Miss Julie is moved, wondering sentimentally if all poor children feel as Jean did. With exaggerated pain, Jean affirms her suspicion and continues. He says he tossed himself into the millstream but was fished out by his family. The following Sunday, Jean went to church, determined to see Miss Julie once more and then die. Recalling that it was fatal to sleep under an alder bush, Jean made himself a bed of alder leaves in a bin of oats and climbed inside. He was rescued, and quickly recovered.
Miss Julie compliments Jean on his storytelling, asking him if he went to school. Jean says he listens to the educated and has even heard Miss Julie at her most vulgar. Miss Julie protests, saying at least people of her class do not behave as he does when engaged. Jean tells her that she cannot play the innocent with him. Jean decides to go to bed. Still moved, Julie asks him to take her out to the lake. Again, Jean warns her of the injury to her reputation and urges her to go to bed.

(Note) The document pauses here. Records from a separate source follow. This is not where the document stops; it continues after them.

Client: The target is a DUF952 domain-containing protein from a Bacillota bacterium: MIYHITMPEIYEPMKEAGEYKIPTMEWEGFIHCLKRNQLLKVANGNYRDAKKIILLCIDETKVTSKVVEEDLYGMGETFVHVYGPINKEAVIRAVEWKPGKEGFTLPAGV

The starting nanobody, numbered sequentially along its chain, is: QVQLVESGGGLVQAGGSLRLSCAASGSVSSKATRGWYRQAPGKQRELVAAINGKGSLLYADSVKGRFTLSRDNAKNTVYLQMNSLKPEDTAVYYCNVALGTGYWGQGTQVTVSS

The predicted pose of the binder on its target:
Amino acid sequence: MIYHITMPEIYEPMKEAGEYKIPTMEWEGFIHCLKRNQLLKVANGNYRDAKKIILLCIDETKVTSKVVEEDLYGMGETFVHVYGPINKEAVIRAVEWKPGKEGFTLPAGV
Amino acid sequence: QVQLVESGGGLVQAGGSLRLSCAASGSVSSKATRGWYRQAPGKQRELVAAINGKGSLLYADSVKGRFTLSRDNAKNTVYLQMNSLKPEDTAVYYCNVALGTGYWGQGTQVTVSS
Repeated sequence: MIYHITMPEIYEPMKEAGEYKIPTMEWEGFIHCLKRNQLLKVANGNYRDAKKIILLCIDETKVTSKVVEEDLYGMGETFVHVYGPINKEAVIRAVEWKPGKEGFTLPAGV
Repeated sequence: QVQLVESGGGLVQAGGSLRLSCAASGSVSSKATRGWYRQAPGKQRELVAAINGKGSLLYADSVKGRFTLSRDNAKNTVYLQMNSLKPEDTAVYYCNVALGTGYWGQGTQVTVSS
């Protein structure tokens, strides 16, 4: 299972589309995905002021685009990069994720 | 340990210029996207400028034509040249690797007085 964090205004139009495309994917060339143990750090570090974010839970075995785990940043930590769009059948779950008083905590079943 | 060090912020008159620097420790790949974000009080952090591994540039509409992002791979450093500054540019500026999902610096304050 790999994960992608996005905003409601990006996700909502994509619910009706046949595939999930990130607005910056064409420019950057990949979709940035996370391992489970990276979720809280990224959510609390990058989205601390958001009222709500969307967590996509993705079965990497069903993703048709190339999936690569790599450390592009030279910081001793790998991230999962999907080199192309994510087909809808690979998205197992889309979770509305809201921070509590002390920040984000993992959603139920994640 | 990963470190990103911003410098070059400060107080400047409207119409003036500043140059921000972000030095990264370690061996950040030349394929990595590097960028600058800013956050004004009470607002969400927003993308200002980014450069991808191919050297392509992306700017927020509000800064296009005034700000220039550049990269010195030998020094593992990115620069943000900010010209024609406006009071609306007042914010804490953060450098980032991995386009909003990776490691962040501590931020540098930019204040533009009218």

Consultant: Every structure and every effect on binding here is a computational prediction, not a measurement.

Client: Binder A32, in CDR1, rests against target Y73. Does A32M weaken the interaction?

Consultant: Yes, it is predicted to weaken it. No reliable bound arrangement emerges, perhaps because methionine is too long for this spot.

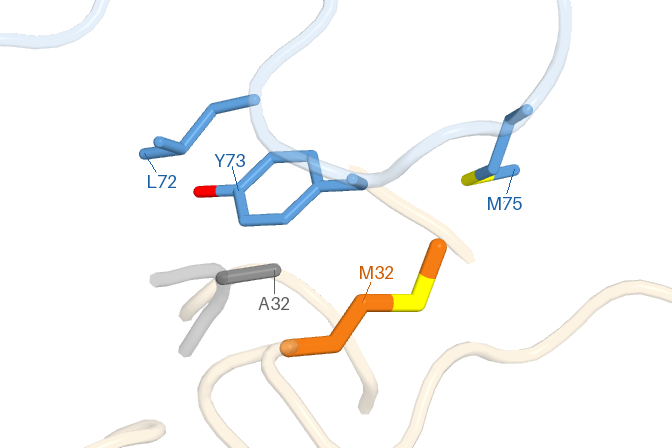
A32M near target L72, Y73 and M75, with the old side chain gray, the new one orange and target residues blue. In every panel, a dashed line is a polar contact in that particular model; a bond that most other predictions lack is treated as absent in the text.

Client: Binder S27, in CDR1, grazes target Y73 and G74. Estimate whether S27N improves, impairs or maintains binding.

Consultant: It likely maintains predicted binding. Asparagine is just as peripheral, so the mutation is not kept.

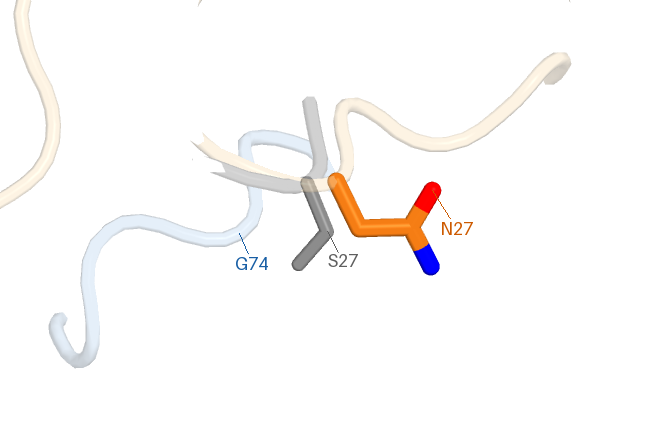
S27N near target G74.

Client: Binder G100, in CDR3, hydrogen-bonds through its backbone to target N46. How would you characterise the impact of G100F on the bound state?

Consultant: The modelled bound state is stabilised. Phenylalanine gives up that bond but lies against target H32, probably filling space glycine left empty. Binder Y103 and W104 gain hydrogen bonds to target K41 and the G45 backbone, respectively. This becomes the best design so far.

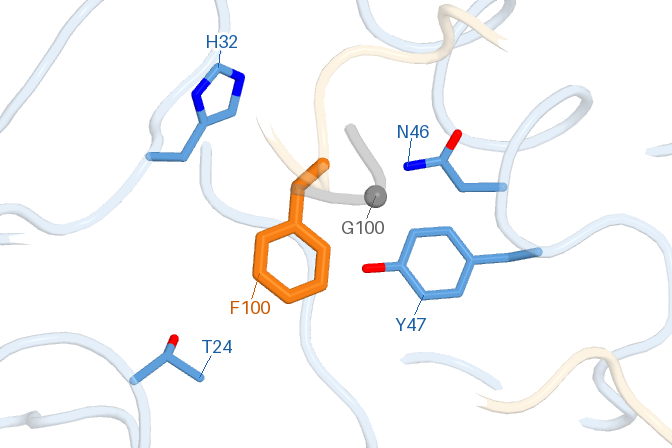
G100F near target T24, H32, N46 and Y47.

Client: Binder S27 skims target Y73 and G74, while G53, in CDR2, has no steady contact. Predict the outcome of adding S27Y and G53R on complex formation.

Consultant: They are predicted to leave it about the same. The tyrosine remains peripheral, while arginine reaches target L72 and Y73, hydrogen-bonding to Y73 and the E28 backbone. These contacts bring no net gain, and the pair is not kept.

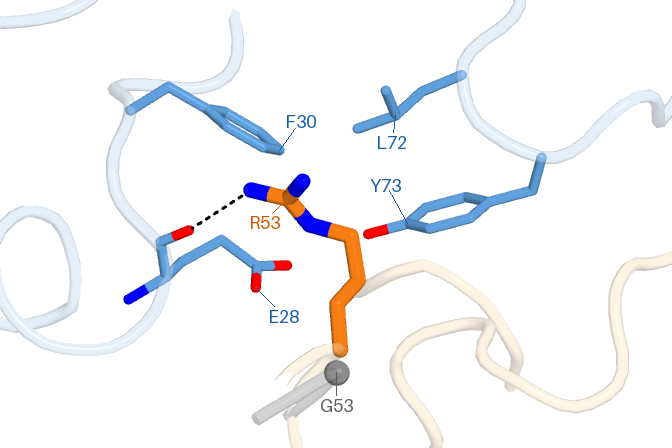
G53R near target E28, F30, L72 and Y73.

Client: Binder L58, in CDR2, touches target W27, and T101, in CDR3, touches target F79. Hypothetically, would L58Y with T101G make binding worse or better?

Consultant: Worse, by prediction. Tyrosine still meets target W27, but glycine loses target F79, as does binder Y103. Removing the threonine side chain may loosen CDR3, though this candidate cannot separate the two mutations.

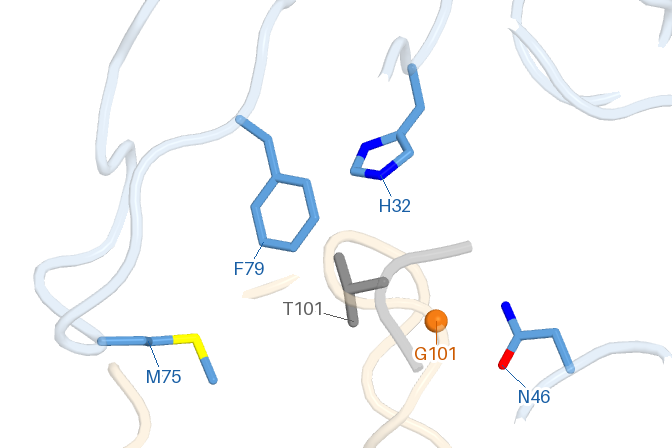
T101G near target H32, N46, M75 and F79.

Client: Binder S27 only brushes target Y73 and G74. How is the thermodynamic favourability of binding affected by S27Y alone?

Guests are heard approaching, singing a folk song about two women. Miss Julie stands firm, convinced that the peasants love her. Jean tells her that they are singing a dirty song about the two of them. Jean suggests that they flee to his room, swearing (at Julie's insistence) that he will behave in a gentlemanly fashion. The two exit. A ballet ensues in which the peasants drink and dance around the kitchen, singing the folk song and wreaking havoc.

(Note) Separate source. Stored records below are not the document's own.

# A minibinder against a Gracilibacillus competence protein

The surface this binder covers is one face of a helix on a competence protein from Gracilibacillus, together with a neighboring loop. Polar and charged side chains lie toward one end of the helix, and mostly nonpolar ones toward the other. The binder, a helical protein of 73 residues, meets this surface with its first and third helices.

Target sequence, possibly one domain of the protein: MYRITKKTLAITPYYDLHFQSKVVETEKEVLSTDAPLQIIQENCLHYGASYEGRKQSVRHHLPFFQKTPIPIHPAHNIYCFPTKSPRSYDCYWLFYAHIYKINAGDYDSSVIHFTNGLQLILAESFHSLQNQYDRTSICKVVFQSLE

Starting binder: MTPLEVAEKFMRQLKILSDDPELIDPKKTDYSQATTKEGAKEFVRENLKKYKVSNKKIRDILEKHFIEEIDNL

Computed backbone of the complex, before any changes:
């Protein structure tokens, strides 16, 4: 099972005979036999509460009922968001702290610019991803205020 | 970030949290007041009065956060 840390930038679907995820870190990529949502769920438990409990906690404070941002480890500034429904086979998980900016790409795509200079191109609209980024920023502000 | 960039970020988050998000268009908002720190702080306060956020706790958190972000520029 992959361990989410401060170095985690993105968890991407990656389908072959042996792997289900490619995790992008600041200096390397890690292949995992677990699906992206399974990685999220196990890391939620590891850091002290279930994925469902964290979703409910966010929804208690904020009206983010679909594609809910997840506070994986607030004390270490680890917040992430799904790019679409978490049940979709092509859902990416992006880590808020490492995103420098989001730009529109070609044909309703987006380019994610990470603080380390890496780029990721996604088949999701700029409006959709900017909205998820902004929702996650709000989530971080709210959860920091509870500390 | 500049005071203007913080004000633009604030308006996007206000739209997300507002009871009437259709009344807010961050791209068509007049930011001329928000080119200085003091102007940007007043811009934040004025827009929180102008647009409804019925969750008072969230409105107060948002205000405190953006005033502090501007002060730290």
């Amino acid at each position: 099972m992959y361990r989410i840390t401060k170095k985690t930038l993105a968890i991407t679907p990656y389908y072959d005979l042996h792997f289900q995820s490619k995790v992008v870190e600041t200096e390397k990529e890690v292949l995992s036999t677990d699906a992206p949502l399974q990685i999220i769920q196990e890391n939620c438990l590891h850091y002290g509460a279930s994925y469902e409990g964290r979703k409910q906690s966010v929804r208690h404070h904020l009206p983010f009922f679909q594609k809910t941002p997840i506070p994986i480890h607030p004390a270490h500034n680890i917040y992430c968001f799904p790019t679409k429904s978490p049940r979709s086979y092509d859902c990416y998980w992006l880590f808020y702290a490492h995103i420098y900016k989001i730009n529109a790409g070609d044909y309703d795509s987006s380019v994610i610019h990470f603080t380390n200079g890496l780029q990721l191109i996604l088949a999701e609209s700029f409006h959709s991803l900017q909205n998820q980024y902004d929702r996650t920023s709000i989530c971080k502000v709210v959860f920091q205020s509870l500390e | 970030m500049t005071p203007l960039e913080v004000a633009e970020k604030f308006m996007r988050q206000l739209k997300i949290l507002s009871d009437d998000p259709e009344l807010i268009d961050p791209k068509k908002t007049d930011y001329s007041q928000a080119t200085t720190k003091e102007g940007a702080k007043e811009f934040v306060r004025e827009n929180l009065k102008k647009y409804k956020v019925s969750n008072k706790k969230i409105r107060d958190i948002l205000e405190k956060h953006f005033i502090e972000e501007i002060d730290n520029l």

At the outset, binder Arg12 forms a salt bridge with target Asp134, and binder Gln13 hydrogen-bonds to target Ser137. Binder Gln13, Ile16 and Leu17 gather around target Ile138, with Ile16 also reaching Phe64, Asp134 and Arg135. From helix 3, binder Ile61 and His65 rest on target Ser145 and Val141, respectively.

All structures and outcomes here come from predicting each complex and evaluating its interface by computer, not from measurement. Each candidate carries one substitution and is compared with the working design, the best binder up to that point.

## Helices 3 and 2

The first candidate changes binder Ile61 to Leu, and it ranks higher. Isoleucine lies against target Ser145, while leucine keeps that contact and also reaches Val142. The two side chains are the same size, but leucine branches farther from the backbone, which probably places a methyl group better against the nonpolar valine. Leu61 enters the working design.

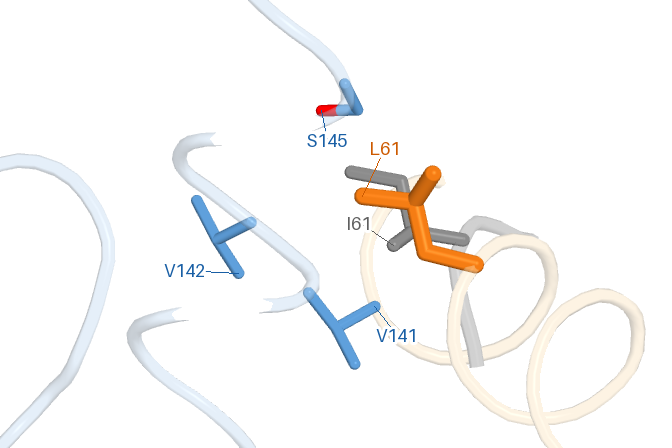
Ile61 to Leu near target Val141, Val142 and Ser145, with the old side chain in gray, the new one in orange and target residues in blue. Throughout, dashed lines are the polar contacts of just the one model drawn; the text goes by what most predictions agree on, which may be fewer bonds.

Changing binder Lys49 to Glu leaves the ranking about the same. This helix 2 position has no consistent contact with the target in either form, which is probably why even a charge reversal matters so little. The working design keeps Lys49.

The story of the outhouse changes Miss Julie from a seductive coquette to a sentimental listener. Jean's reminiscence has all the trappings of a fairy tale (the seven brothers and sisters, the forbidden garden, the bed of alder leaves, the servant who falls in love with his superior at first sight), and it artfully puts Julie under his spell. Strindberg makes it clear that Jean is deceiving Julie. He speaks in an exaggerated tone and lies about the peasants' song. The fairy tale reveals the nature of Jean's desire for Julie. Jean claims he fell in love at first sight, after running through an outhouse. This story simultaneously exalts and degrades Julie. The story can be divided by its two settings: the outhouse and the rose terrace. Consciously choosing to address Julie as a servant to a master, Jean attempts to produce pathos with the story of a servant-boy naively enthralled by the incarnation of even his superiors' lowest functions. The spatial metaphor suggests class differences. Forced to flee through the bottom of the outhouse, Jean is mired in the filth of his masters. Whether Jean offers this anecdote ironically, as an insult to Julie, is unclear. Indeed, Jean's trip through the bottom of the outhouse suggests that Miss Julie is as interested in degrading the figure of servant as it is in degrading the figure of the woman.

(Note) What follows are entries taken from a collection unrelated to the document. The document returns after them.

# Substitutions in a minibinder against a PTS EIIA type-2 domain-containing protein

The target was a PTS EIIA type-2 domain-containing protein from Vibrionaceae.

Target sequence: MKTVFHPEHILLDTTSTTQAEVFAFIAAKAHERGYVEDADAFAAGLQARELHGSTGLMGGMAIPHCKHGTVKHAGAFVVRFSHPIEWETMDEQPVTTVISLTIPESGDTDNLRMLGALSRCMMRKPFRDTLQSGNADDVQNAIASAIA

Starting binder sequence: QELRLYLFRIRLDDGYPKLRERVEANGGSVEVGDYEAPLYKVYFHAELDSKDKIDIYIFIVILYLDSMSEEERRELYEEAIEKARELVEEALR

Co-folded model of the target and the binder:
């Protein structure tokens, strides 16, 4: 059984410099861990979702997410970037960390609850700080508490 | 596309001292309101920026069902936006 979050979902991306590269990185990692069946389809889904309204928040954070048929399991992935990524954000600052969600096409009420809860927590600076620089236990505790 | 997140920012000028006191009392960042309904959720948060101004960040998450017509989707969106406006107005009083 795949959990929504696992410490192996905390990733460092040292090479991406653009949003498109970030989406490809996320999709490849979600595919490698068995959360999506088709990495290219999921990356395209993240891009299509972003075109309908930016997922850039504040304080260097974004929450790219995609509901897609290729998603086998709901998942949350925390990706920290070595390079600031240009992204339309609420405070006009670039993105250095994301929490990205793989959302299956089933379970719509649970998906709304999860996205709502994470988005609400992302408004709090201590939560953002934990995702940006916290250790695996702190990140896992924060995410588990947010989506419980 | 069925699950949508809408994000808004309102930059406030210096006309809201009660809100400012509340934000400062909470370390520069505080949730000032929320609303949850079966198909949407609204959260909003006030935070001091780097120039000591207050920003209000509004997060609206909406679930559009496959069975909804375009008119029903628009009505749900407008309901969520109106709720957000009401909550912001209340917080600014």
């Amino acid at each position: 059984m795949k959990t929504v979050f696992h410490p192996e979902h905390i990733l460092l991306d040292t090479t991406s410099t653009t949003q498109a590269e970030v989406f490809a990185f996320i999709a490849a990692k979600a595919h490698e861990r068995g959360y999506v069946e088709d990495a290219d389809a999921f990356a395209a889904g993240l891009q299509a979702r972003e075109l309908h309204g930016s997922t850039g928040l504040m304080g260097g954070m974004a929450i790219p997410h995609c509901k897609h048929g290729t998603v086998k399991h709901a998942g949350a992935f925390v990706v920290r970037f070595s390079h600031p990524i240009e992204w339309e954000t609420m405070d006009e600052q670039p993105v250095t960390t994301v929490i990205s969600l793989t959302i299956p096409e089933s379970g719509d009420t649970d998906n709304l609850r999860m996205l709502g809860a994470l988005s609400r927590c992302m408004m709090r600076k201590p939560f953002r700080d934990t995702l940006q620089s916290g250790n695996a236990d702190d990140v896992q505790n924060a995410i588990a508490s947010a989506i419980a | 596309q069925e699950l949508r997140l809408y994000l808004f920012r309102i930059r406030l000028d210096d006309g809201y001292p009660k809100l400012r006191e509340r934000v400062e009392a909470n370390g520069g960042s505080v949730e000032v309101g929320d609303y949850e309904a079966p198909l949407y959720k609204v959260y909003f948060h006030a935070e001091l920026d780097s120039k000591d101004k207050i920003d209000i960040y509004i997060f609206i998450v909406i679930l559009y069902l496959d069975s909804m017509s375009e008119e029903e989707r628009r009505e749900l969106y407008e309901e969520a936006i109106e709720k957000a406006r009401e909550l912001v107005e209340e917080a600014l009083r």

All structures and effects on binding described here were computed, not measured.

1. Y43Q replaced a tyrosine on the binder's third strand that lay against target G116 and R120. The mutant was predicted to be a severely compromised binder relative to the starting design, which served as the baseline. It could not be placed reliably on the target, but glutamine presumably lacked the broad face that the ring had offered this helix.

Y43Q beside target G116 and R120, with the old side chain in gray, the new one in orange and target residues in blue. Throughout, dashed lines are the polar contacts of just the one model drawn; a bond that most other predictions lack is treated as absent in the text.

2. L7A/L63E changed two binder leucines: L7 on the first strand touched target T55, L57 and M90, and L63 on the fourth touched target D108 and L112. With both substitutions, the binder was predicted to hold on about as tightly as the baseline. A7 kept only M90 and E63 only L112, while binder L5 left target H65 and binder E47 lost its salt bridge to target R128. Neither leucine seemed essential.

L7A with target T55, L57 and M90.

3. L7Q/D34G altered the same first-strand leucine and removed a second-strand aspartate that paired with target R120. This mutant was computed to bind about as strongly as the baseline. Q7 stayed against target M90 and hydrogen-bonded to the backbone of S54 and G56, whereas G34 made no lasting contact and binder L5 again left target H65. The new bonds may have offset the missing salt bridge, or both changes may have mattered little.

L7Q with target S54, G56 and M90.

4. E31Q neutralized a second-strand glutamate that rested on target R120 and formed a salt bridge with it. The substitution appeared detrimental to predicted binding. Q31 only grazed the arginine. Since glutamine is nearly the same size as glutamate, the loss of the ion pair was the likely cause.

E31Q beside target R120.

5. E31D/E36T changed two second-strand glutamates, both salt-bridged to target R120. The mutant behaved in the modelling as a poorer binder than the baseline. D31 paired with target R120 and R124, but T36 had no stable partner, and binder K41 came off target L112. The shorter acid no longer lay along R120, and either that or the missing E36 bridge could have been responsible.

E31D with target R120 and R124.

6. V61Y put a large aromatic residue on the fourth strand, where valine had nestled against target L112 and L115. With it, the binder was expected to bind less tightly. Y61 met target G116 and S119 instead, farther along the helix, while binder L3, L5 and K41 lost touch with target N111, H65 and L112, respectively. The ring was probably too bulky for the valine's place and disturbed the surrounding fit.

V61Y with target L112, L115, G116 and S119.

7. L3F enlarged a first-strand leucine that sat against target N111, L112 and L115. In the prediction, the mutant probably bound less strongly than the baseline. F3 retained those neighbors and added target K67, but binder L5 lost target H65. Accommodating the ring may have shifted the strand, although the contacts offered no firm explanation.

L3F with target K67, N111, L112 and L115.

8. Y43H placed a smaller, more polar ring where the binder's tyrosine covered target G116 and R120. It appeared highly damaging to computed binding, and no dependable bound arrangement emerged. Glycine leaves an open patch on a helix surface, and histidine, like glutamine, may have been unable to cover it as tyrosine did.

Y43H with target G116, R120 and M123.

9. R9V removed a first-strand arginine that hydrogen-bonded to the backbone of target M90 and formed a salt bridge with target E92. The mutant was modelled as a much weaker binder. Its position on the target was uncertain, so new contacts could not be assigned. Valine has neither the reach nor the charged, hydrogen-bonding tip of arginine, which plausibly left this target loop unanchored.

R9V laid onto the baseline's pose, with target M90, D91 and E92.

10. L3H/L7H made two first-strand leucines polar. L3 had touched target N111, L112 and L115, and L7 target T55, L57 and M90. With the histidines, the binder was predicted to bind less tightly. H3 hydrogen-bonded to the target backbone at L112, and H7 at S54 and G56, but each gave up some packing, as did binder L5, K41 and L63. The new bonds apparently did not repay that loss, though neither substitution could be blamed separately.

At times, Jean's story seems ironic, even mocking. He describes the outhouse in this way: "I had never seen a castle, never seen anything besides the church. But this was more beautiful. " Jean idealizes, probably sarcastically, the filthy outhouse. He may be mocking what he sees as Julie's typical upper class ability to see everything associated with her, even outhouses, as noble. Jean's comparison degrades churches and castles just as effectively as it mocks the foul outhouse. The juxtaposition of the outhouse with the clichéd image of the adored woman spotted on the balcony degrades the story of childhood romance. Once again, positions in space reflect positions in class. Jean lies in filth, while Julie strolls on the rose terrace. Thus, while the story shows Jean at his most abject, the joke is on Julie. Jean is not only the figure abused by his masters but the servant whose perspective allows him to see their undersides. Jean wonders why he cannot enter the Count's forbidden garden at the very moment when he sees the young Julie. The implication is that the way into the manor, the way up in the world, is between Julie's legs.
The peasants' ballet is another break in the primary action of the play. The peasants' lusty destruction of the kitchen parallels the disruption the off- stage events will cause. Jean and Julie's exit marks a major turning point in the play. By retiring offstage, the two keep the most scandalous event of their flirtation, sex, hidden from view. Similarly, in dialogue sexual matters are alluded to indirectly, through suggestive phrases, suspenseful pauses, and tense ellipses.